Agitar. Como sucede a menudo con cualquier nueva forma de hacer negocios, el surgimiento de la economía compartida ha sido controvertido, especialmente cuando se trata de enfrentarse a los sistemas regulatorios existentes. En algunas industrias, los actores establecidos han recurrido a la regulación en su lucha contra las compañías entre pares. “Las empresas para compartir, como Uber y Airbnb, están entrando a los mercados de taxis y hoteles en los que los actuales participantes pierden negocio y no están contentos”, dijo Gerald Faulhaber, profesor emérito de Economía empresarial y Política pública de Wharton. De acuerdo con Faulhaber, “si Uber tiene éxito, debe aprender a jugar en el mundo real de la política, la regulación y del lobbying o cabildeo, no sólo el mundo electrónico de Silicon Valley. Tiene que contrarrestar estos esfuerzos de cabildeo con esfuerzos propios bien organizados”. Uber contrató a David Plouffe, el director de campaña presidencial de Obama, en 2014, para ayudar con algunos de estos temas. Ocho meses después, la ejecutiva de Google, Rachel Whetstone, asumió el cargo en Uber como vicepresidenta senior de políticas y comunicaciones de la compañía. Entre los debates más destacados está la cuestión de si la economía compartida está creando un gran número de empleos flexibles que ayudan a la economía o abusan de los trabajadores que ganan poco, no reciben beneficios y están desprotegidos por la legislación laboral. Mientras que esta conversación reguladora está en marcha, las compañías como Uber han abogado para las regulaciones del transporte compartido en Estados Unidos y el mundo.

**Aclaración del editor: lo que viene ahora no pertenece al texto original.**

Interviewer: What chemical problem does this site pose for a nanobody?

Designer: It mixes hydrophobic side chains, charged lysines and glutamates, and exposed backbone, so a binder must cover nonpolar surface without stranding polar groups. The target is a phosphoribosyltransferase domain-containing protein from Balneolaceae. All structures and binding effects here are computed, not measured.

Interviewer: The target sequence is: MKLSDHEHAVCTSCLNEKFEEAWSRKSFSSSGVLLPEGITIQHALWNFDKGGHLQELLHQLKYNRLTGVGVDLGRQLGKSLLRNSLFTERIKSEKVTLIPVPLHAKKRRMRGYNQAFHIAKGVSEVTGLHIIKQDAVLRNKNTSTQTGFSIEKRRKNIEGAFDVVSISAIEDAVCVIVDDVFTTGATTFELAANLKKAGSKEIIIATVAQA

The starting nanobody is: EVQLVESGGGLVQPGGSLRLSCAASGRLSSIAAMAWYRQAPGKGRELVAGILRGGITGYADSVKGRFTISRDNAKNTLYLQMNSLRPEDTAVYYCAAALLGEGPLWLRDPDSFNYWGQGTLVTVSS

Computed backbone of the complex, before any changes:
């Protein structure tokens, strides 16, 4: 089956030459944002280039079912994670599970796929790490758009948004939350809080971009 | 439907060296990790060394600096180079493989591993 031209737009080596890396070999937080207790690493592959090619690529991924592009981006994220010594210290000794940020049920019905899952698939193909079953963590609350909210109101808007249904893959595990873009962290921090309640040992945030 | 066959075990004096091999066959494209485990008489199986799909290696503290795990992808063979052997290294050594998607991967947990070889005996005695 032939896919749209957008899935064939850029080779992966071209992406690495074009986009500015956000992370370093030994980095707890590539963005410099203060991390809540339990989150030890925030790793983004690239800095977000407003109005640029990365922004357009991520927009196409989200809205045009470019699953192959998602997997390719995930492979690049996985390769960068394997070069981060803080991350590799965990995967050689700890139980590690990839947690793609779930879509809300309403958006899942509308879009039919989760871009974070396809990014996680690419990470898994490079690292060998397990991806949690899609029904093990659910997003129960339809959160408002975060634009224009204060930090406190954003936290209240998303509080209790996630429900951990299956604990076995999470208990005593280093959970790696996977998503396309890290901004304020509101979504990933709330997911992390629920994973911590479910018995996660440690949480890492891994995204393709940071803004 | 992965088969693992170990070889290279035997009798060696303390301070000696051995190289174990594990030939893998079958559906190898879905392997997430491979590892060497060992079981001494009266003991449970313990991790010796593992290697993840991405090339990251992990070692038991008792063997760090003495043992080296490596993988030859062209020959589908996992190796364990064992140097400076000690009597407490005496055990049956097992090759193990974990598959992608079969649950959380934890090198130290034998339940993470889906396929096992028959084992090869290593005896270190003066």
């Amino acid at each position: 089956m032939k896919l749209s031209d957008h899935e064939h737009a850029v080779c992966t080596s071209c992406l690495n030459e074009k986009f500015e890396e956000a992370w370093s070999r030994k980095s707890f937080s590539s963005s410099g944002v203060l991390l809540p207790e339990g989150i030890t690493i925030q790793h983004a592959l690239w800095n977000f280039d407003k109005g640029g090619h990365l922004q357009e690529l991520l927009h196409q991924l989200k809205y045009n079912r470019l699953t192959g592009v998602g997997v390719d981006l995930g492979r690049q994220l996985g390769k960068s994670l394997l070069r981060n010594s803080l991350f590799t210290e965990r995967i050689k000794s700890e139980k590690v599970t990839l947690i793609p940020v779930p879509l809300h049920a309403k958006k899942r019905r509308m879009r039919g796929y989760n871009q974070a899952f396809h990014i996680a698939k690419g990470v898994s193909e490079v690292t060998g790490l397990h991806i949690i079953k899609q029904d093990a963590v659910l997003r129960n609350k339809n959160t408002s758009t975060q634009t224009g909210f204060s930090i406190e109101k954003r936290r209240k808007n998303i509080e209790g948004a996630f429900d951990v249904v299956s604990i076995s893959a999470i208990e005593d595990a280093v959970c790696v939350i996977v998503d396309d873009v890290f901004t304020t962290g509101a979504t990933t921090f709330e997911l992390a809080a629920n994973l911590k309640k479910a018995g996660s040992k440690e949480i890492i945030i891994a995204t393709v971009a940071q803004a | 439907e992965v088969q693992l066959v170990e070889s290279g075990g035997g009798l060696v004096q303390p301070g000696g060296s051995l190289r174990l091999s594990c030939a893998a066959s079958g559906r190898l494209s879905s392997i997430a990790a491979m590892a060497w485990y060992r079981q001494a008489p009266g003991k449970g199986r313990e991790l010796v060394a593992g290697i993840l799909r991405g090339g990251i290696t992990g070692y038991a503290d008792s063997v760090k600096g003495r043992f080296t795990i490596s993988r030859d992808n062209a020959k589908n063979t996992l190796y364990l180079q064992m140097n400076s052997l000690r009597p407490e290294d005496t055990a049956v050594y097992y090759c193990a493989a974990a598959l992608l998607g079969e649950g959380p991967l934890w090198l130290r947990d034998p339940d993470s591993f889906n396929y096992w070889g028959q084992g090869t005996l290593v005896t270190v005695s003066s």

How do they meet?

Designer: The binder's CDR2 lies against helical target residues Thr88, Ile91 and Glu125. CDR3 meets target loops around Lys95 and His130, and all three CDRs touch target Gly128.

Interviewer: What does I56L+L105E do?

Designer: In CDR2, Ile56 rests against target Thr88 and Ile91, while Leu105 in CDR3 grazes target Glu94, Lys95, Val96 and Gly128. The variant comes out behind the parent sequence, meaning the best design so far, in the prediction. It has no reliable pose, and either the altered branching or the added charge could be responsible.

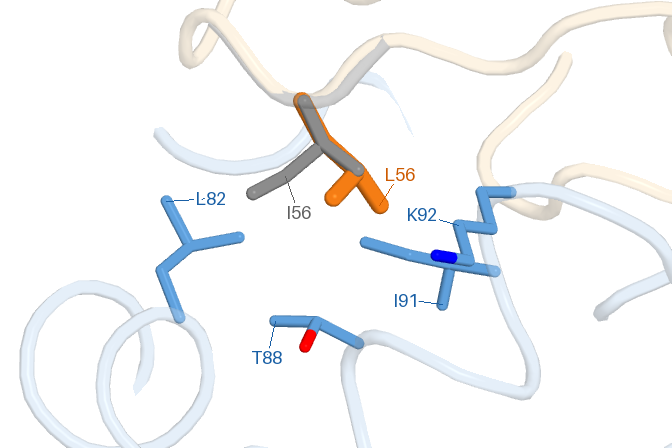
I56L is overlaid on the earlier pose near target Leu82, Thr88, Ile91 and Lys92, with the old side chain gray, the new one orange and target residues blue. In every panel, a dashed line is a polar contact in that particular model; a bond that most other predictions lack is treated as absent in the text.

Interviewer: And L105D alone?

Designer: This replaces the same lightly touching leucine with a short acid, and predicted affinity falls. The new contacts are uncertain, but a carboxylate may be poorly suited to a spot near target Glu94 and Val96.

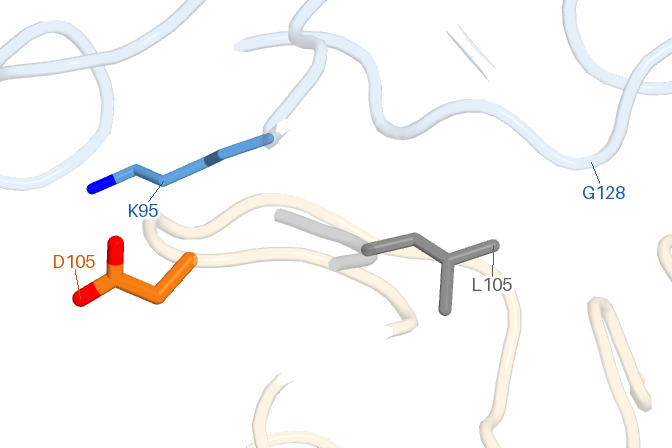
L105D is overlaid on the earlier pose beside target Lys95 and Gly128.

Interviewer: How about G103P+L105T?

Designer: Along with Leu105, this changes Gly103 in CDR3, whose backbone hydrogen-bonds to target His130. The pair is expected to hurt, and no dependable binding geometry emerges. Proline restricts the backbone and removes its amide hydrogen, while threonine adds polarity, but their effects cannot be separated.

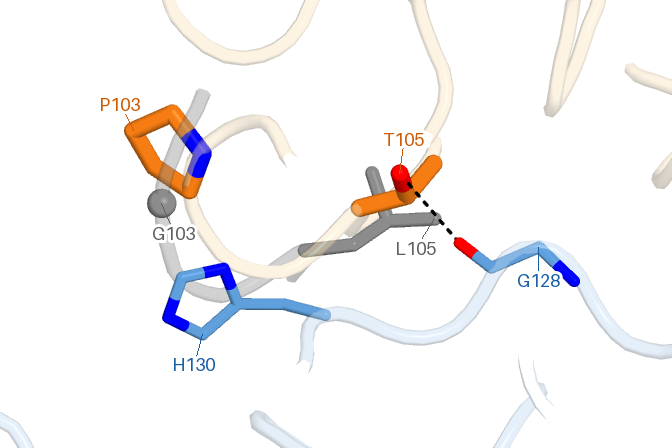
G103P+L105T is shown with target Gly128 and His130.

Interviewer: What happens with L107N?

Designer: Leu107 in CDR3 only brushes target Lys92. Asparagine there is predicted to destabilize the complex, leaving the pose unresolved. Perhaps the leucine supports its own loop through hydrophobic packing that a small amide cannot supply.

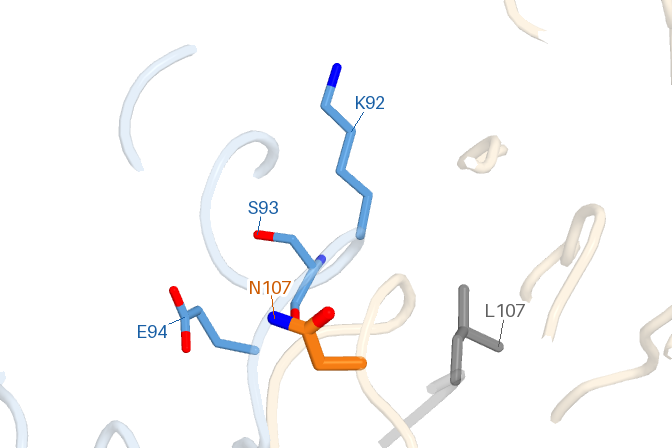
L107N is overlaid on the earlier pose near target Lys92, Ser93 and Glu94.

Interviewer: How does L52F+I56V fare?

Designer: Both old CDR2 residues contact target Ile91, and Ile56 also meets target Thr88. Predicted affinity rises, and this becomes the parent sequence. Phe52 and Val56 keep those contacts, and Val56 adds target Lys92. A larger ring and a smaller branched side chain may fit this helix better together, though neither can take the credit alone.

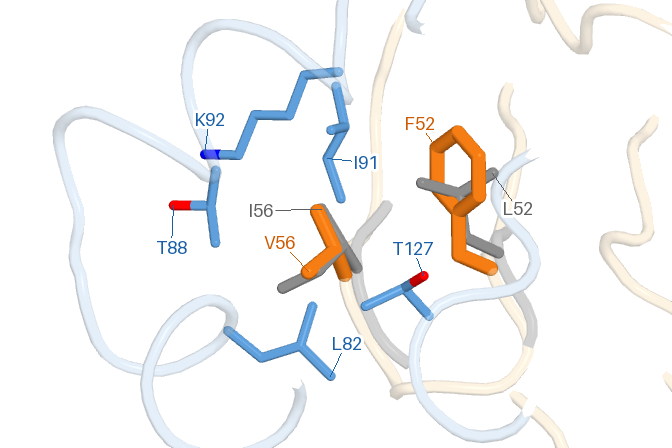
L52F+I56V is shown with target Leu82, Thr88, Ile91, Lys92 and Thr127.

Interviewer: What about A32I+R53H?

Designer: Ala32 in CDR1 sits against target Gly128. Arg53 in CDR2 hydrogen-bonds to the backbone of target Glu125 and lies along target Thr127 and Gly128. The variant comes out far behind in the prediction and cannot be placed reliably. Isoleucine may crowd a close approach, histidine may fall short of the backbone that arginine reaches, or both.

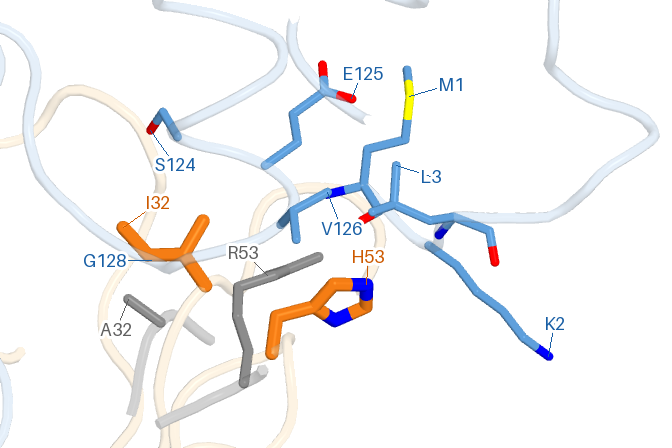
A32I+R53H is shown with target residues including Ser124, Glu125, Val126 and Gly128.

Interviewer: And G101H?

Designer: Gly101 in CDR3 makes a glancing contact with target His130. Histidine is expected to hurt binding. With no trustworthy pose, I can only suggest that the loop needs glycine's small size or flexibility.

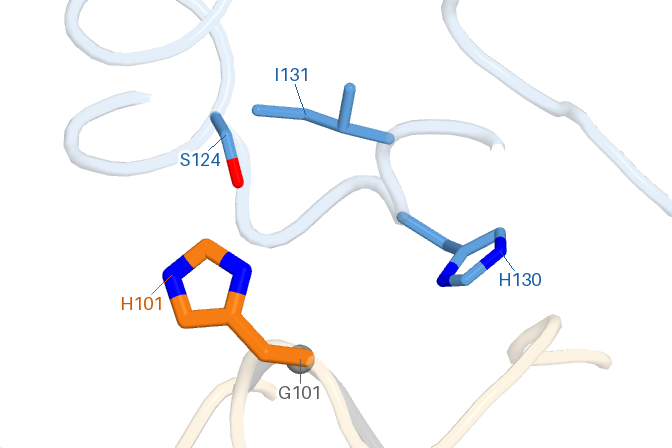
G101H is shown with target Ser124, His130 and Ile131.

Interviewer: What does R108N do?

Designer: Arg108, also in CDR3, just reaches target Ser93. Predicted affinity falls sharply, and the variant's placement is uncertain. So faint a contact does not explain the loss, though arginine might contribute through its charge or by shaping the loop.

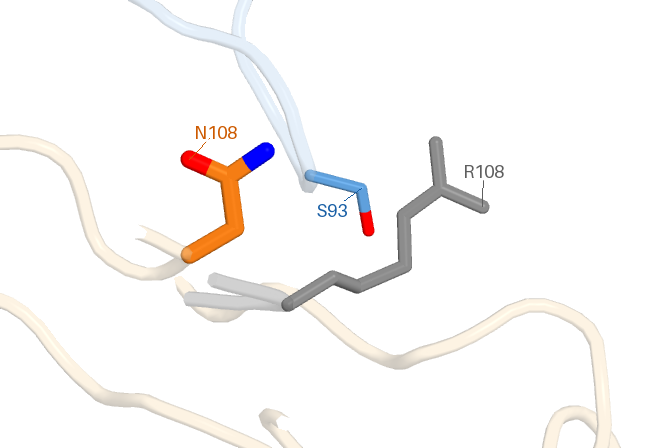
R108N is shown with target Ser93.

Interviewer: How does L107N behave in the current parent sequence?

El efecto Uber. Es difícil hablar de la economía compartida sin mencionar a Uber. De alguna manera, los dos se han convertido en sinónimos. Uber ahora funciona en más de 500 ciudades y 70 países. El ascenso meteórico de Uber en todo el mundo como un servicio de automóvil privado asequible con frecuencia ha capturado los titulares en los últimos años, y no siempre de una manera positiva. De forma más reciente, la compañía se ha enfrentado a un escándalo de acoso sexual. Aparte de los escándalos, Uber es un estudio de los costos asociados con la creación de un nuevo mercado innovador como la economía compartida. Muchos observadores del mercado están considerando el crecimiento de Uber frente a los beneficios, ya que se prepara para una posible oferta pública inicial en 2017. “Creo que Uber pensó: ‘Tenemos esta plataforma —esta aplicación, esta tecnología, que puede ser apalancada en cualquier parte del mundo, así que pongámonos en marcha y conquistemos el mundo’”, dice el profesor de Gestión de Wharton Exequiel Hernández, quien escribió dos estudios de caso sobre Uber para sus clases, basado en entrevistas con ejecutivos. “Lo que Uber subestimó fueron los costos que no tenían que ver con su tecnología y su modelo de negocio, los costos que tienen que ver con la política de ser legítimo, [afrontar] la resistencia regulatoria e incluso las diferencias culturales de los mercados”.